When you process the addition of a
tag, you will have to do two things.
First, you'll need to handle the UI
display changes to reflect that a
tag has been entered/chosen. This
includes placing the tag in the
"seleted" area, removing it from the
"available" display, updating any
counters, etc. Second, you'll need
to send a request to the server to
actually add the tag to the object
and persist that fact to the
database (where the taggable gem will take over for you). You can either do this via
an individual AJAX request per tag,
or you can handle it when you submit
the form. If the latter, you'll need
a var to keep the running list of
tags that have been added/removed
and you'll need code to handle
adding/removing values to that var.
For an example of saving tags while editing but not sending to server/db until saving a form, you might take a look at the tagging functionality on Tumblr's new post page. You can add/remove tags at will while creating the post, but none of it goes to the database until you click save.

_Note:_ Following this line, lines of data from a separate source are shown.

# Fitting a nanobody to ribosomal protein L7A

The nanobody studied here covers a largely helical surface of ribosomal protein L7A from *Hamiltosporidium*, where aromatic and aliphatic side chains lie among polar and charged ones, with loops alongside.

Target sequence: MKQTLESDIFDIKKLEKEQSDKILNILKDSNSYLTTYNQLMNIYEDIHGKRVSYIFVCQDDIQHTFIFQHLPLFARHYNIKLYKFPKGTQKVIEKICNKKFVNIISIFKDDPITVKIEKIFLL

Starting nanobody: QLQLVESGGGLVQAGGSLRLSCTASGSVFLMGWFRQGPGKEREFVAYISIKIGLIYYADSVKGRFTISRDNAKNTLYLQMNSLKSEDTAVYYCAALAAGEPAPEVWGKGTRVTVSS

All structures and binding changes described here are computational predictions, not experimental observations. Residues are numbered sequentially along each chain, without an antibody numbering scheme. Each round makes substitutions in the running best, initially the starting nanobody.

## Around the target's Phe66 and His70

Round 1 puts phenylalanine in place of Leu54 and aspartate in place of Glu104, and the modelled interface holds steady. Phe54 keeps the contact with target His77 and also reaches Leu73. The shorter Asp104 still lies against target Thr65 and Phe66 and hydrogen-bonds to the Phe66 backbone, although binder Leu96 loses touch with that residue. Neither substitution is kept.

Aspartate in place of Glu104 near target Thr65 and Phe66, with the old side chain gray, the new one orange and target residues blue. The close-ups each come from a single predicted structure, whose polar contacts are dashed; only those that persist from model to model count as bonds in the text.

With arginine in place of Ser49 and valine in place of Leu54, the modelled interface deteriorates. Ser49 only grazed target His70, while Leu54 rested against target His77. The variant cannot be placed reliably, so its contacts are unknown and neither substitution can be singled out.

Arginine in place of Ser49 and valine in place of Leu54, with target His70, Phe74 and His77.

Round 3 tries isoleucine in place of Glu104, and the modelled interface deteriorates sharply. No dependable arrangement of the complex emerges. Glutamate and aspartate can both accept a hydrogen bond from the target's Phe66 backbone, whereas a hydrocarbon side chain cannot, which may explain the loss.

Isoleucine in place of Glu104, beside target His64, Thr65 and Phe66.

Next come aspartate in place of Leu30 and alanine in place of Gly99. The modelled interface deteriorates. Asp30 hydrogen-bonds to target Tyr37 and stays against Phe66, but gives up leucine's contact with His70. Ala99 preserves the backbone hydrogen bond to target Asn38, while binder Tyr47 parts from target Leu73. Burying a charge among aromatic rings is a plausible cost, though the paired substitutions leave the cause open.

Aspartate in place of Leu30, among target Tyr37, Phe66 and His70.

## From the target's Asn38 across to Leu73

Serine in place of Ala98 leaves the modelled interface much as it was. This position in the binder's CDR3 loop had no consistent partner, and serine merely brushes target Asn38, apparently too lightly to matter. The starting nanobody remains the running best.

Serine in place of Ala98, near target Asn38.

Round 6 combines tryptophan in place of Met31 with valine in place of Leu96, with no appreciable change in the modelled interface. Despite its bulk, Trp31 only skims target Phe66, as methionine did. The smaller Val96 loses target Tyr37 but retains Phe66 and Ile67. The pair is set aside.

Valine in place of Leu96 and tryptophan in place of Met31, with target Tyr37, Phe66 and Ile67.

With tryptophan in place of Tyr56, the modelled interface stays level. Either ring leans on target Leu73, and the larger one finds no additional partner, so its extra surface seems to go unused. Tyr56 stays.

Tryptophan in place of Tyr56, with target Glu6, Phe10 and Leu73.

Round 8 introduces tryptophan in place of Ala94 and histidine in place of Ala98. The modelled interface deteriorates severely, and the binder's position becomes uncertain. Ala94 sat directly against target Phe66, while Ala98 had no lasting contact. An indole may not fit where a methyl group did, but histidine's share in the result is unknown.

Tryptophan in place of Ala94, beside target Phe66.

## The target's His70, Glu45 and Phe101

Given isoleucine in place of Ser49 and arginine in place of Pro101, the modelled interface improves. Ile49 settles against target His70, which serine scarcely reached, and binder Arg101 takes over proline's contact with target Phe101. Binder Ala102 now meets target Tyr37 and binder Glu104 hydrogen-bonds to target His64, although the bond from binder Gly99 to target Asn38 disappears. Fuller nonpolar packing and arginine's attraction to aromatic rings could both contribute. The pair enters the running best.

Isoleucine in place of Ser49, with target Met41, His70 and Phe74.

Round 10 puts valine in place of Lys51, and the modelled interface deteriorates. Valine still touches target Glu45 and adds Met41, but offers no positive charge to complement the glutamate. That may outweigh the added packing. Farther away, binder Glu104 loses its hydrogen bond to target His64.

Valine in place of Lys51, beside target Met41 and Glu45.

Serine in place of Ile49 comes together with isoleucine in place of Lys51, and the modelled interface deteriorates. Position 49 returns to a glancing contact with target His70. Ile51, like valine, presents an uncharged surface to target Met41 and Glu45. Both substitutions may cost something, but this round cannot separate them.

As you can see, most of this is on you to determine and code, but has very little to do with the backend part. The gem will take care of that for you quite nicely.
I hope this helps get you moving in the right direction.
The more I try to force the acts-as-taggable-on gem to work the more I think these are fundamentally different types of problems. Specifically because of aliases. The gem considers each tag to be its own special snowflake, making it difficult to create synonyms. In some cases it doesn't go far enough, if you want the Tag to have a description you'd need to edit the given migrations (which isn't hard to do).
Here's what I'm considering implementing, given the trouble I've had implementing via the gem. Let's assume you want to create a tagging system for Technologies.
Consider the following psuedo code, I haven't yet tested it.
rails g model Tech usage_count::integer description:text icon_url:string etc. Run the migration. Note the
Now in the controller you will need to increment usage_count each time something happens, the user submits a new question tagged with given text.
rails g model Name::Tech belongs_to:Tech name:string
Name::Tech model
belongs_to :tech
end
Then you could search via something like:
search = Name::Tech.where("name LIKE :prefix", prefix: "word_start%")
.joins(:tech)
.order(usage_count: desc)
.limit(5)
This is starting point. It's fundamentally different from the gem, as each tag is just a string on its own, but references a richer data table on the back end. I'll work on implementing and come back to update with a better solution.